» Available records

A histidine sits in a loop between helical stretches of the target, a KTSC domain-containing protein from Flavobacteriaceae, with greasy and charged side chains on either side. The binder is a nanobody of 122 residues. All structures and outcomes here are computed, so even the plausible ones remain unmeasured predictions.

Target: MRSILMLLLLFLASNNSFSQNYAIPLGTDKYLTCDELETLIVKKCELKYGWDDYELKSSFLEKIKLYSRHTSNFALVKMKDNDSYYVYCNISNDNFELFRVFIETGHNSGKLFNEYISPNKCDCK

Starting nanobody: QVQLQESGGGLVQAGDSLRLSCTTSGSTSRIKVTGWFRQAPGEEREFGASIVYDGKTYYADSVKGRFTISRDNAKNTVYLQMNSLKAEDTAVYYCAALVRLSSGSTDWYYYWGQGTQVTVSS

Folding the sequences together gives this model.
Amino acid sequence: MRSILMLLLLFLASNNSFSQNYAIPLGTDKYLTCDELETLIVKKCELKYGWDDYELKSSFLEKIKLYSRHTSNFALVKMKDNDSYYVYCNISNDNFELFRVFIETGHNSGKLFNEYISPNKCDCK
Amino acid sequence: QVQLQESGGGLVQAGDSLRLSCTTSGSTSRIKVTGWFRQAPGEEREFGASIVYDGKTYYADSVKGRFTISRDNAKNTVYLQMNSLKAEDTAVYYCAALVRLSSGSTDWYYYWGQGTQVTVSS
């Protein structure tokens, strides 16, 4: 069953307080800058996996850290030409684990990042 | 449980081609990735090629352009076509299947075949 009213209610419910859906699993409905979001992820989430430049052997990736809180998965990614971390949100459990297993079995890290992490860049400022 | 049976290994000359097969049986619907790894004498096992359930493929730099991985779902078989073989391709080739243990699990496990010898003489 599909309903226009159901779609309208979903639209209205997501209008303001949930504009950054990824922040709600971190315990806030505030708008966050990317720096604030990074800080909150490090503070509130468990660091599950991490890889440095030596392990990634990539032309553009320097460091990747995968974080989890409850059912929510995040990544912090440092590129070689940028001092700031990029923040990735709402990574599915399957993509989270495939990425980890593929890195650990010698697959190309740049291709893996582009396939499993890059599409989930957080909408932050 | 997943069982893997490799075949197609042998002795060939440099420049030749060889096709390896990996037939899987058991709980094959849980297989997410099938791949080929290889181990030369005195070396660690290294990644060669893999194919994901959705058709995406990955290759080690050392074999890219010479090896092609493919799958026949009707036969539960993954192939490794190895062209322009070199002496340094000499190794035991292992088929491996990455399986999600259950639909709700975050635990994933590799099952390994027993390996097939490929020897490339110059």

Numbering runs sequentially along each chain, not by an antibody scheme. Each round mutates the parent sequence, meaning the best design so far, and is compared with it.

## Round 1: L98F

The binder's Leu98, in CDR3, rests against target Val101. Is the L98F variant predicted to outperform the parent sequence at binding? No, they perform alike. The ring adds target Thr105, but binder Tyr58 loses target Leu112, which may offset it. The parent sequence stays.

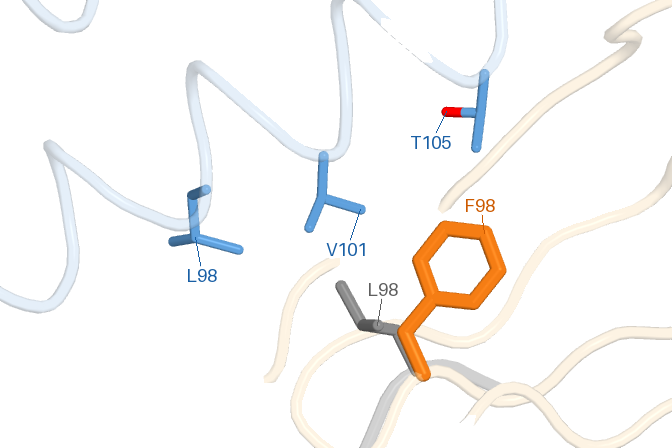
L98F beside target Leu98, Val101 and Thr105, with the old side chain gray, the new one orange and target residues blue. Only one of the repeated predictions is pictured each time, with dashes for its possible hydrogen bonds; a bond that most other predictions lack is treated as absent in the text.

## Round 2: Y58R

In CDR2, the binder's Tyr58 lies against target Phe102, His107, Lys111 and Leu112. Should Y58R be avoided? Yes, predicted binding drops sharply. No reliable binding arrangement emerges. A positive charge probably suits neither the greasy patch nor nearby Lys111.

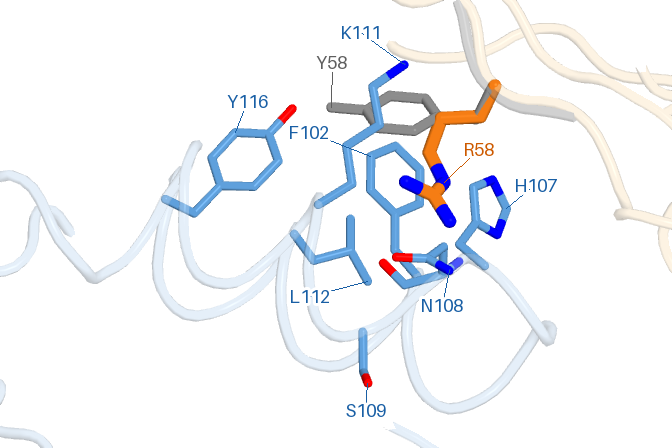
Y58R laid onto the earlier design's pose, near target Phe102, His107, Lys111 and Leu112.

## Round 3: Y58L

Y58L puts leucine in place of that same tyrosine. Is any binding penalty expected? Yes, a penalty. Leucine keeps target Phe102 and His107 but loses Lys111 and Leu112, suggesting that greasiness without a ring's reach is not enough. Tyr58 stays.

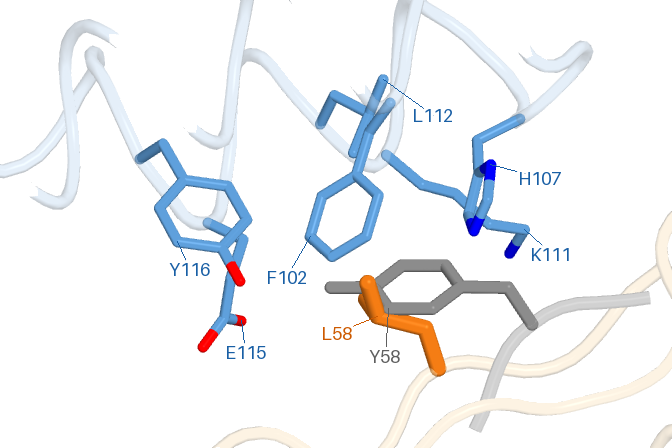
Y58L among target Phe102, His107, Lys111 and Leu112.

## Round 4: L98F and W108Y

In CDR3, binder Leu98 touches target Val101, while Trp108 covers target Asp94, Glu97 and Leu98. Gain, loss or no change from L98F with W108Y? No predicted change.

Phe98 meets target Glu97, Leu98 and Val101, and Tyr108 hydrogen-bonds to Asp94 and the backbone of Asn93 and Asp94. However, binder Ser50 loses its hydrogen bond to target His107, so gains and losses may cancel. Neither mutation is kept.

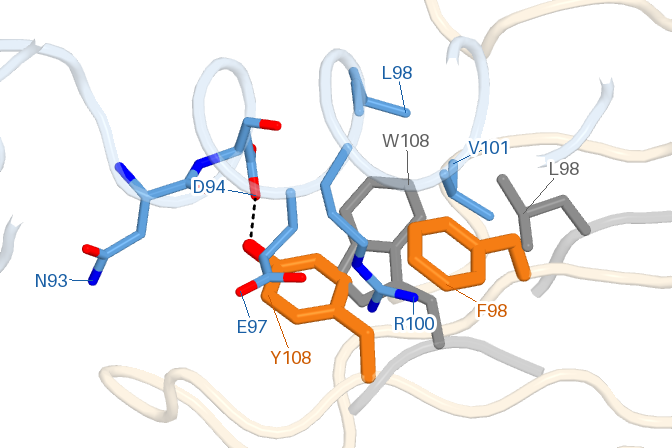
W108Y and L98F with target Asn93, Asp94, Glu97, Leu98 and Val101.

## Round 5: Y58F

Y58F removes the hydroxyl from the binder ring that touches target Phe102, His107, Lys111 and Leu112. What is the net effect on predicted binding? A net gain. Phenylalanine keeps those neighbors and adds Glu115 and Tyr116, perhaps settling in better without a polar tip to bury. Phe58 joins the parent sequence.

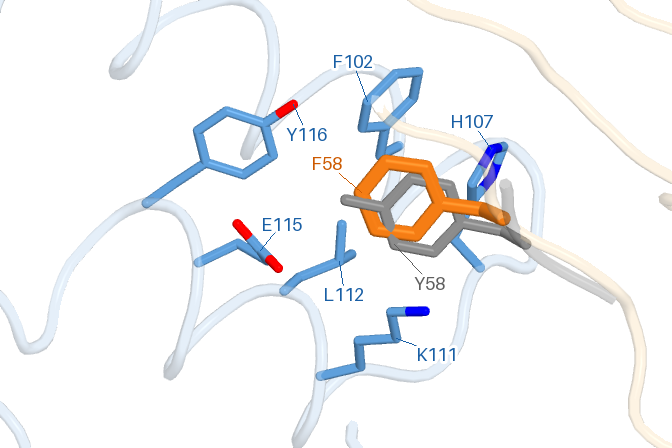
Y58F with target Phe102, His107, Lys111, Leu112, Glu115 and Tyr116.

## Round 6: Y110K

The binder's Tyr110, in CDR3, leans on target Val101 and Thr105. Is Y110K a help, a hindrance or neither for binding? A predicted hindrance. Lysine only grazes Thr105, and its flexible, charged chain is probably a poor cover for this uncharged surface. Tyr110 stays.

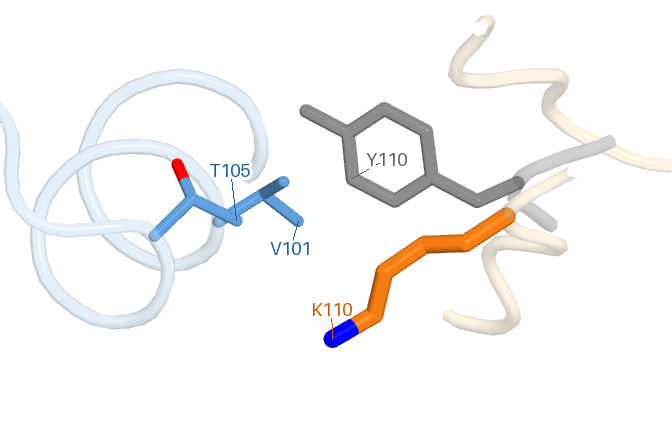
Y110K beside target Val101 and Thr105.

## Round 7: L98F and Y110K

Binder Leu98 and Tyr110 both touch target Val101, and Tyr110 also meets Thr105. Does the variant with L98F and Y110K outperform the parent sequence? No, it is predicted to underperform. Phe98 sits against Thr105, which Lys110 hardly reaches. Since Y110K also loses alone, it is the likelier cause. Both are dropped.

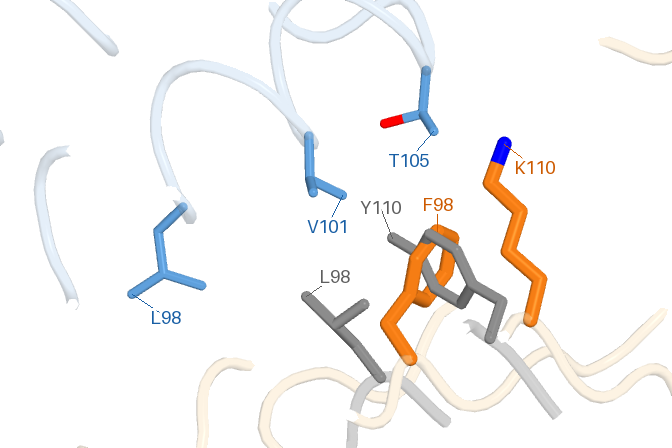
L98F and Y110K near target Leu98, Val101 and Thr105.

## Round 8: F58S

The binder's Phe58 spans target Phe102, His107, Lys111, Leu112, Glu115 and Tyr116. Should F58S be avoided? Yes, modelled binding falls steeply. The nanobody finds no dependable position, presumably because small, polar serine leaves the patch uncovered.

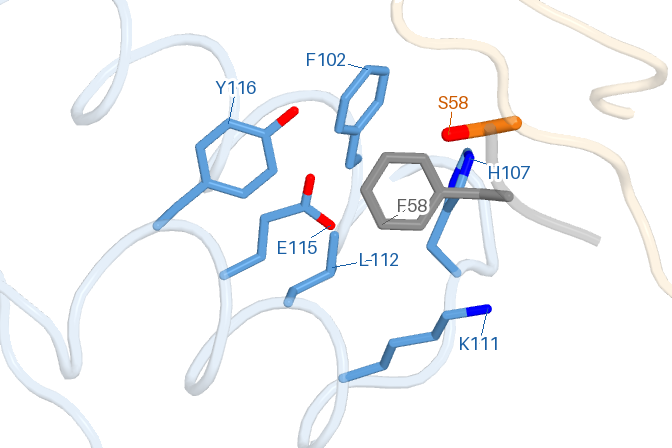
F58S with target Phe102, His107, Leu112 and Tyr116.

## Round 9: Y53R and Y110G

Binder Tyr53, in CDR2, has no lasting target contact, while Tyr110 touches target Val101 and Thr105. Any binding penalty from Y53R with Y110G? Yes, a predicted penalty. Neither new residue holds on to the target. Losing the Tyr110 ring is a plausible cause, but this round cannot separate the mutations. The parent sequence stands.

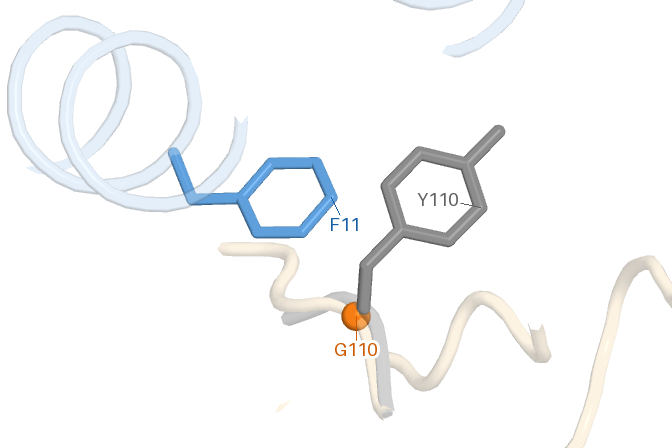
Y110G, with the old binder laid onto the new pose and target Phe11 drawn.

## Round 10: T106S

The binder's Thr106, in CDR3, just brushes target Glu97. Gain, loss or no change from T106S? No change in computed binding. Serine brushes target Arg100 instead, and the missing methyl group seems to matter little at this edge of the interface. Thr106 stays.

» Work required
The records above, copied word for word without the pictures, are what should be output.

» Finished exercise
A histidine sits in a loop between helical stretches of the target, a KTSC domain-containing protein from Flavobacteriaceae, with greasy and charged side chains on either side. The binder is a nanobody of 122 residues. All structures and outcomes here are computed, so even the plausible ones remain unmeasured predictions.

Target: MRSILMLLLLFLASNNSFSQNYAIPLGTDKYLTCDELETLIVKKCELKYGWDDYELKSSFLEKIKLYSRHTSNFALVKMKDNDSYYVYCNISNDNFELFRVFIETGHNSGKLFNEYISPNKCDCK

Starting nanobody: QVQLQESGGGLVQAGDSLRLSCTTSGSTSRIKVTGWFRQAPGEEREFGASIVYDGKTYYADSVKGRFTISRDNAKNTVYLQMNSLKAEDTAVYYCAALVRLSSGSTDWYYYWGQGTQVTVSS

Folding the sequences together gives this model.
Amino acid sequence: MRSILMLLLLFLASNNSFSQNYAIPLGTDKYLTCDELETLIVKKCELKYGWDDYELKSSFLEKIKLYSRHTSNFALVKMKDNDSYYVYCNISNDNFELFRVFIETGHNSGKLFNEYISPNKCDCK
Amino acid sequence: QVQLQESGGGLVQAGDSLRLSCTTSGSTSRIKVTGWFRQAPGEEREFGASIVYDGKTYYADSVKGRFTISRDNAKNTVYLQMNSLKAEDTAVYYCAALVRLSSGSTDWYYYWGQGTQVTVSS
């Protein structure tokens, strides 16, 4: 069953307080800058996996850290030409684990990042 | 449980081609990735090629352009076509299947075949 009213209610419910859906699993409905979001992820989430430049052997990736809180998965990614971390949100459990297993079995890290992490860049400022 | 049976290994000359097969049986619907790894004498096992359930493929730099991985779902078989073989391709080739243990699990496990010898003489 599909309903226009159901779609309208979903639209209205997501209008303001949930504009950054990824922040709600971190315990806030505030708008966050990317720096604030990074800080909150490090503070509130468990660091599950991490890889440095030596392990990634990539032309553009320097460091990747995968974080989890409850059912929510995040990544912090440092590129070689940028001092700031990029923040990735709402990574599915399957993509989270495939990425980890593929890195650990010698697959190309740049291709893996582009396939499993890059599409989930957080909408932050 | 997943069982893997490799075949197609042998002795060939440099420049030749060889096709390896990996037939899987058991709980094959849980297989997410099938791949080929290889181990030369005195070396660690290294990644060669893999194919994901959705058709995406990955290759080690050392074999890219010479090896092609493919799958026949009707036969539960993954192939490794190895062209322009070199002496340094000499190794035991292992088929491996990455399986999600259950639909709700975050635990994933590799099952390994027993390996097939490929020897490339110059």

Numbering runs sequentially along each chain, not by an antibody scheme. Each round mutates the parent sequence, meaning the best design so far, and is compared with it.

## Round 1: L98F

The binder's Leu98, in CDR3, rests against target Val101. Is the L98F variant predicted to outperform the parent sequence at binding? No, they perform alike. The ring adds target Thr105, but binder Tyr58 loses target Leu112, which may offset it. The parent sequence stays.

L98F beside target Leu98, Val101 and Thr105, with the old side chain gray, the new one orange and target residues blue. Only one of the repeated predictions is pictured each time, with dashes for its possible hydrogen bonds; a bond that most other predictions lack is treated as absent in the text.

## Round 2: Y58R

In CDR2, the binder's Tyr58 lies against target Phe102, His107, Lys111 and Leu112. Should Y58R be avoided? Yes, predicted binding drops sharply. No reliable binding arrangement emerges. A positive charge probably suits neither the greasy patch nor nearby Lys111.

Y58R laid onto the earlier design's pose, near target Phe102, His107, Lys111 and Leu112.

## Round 3: Y58L

Y58L puts leucine in place of that same tyrosine. Is any binding penalty expected? Yes, a penalty. Leucine keeps target Phe102 and His107 but loses Lys111 and Leu112, suggesting that greasiness without a ring's reach is not enough. Tyr58 stays.

Y58L among target Phe102, His107, Lys111 and Leu112.

## Round 4: L98F and W108Y

In CDR3, binder Leu98 touches target Val101, while Trp108 covers target Asp94, Glu97 and Leu98. Gain, loss or no change from L98F with W108Y? No predicted change.

Phe98 meets target Glu97, Leu98 and Val101, and Tyr108 hydrogen-bonds to Asp94 and the backbone of Asn93 and Asp94. However, binder Ser50 loses its hydrogen bond to target His107, so gains and losses may cancel. Neither mutation is kept.

W108Y and L98F with target Asn93, Asp94, Glu97, Leu98 and Val101.

## Round 5: Y58F

Y58F removes the hydroxyl from the binder ring that touches target Phe102, His107, Lys111 and Leu112. What is the net effect on predicted binding? A net gain. Phenylalanine keeps those neighbors and adds Glu115 and Tyr116, perhaps settling in better without a polar tip to bury. Phe58 joins the parent sequence.

Y58F with target Phe102, His107, Lys111, Leu112, Glu115 and Tyr116.

## Round 6: Y110K

The binder's Tyr110, in CDR3, leans on target Val101 and Thr105. Is Y110K a help, a hindrance or neither for binding? A predicted hindrance. Lysine only grazes Thr105, and its flexible, charged chain is probably a poor cover for this uncharged surface. Tyr110 stays.

Y110K beside target Val101 and Thr105.

## Round 7: L98F and Y110K

Binder Leu98 and Tyr110 both touch target Val101, and Tyr110 also meets Thr105. Does the variant with L98F and Y110K outperform the parent sequence? No, it is predicted to underperform. Phe98 sits against Thr105, which Lys110 hardly reaches. Since Y110K also loses alone, it is the likelier cause. Both are dropped.

L98F and Y110K near target Leu98, Val101 and Thr105.

## Round 8: F58S

The binder's Phe58 spans target Phe102, His107, Lys111, Leu112, Glu115 and Tyr116. Should F58S be avoided? Yes, modelled binding falls steeply. The nanobody finds no dependable position, presumably because small, polar serine leaves the patch uncovered.

F58S with target Phe102, His107, Leu112 and Tyr116.

## Round 9: Y53R and Y110G

Binder Tyr53, in CDR2, has no lasting target contact, while Tyr110 touches target Val101 and Thr105. Any binding penalty from Y53R with Y110G? Yes, a predicted penalty. Neither new residue holds on to the target. Losing the Tyr110 ring is a plausible cause, but this round cannot separate the mutations. The parent sequence stands.

Y110G, with the old binder laid onto the new pose and target Phe11 drawn.

## Round 10: T106S

The binder's Thr106, in CDR3, just brushes target Glu97. Gain, loss or no change from T106S? No change in computed binding. Serine brushes target Arg100 instead, and the missing methyl group seems to matter little at this edge of the interface. Thr106 stays.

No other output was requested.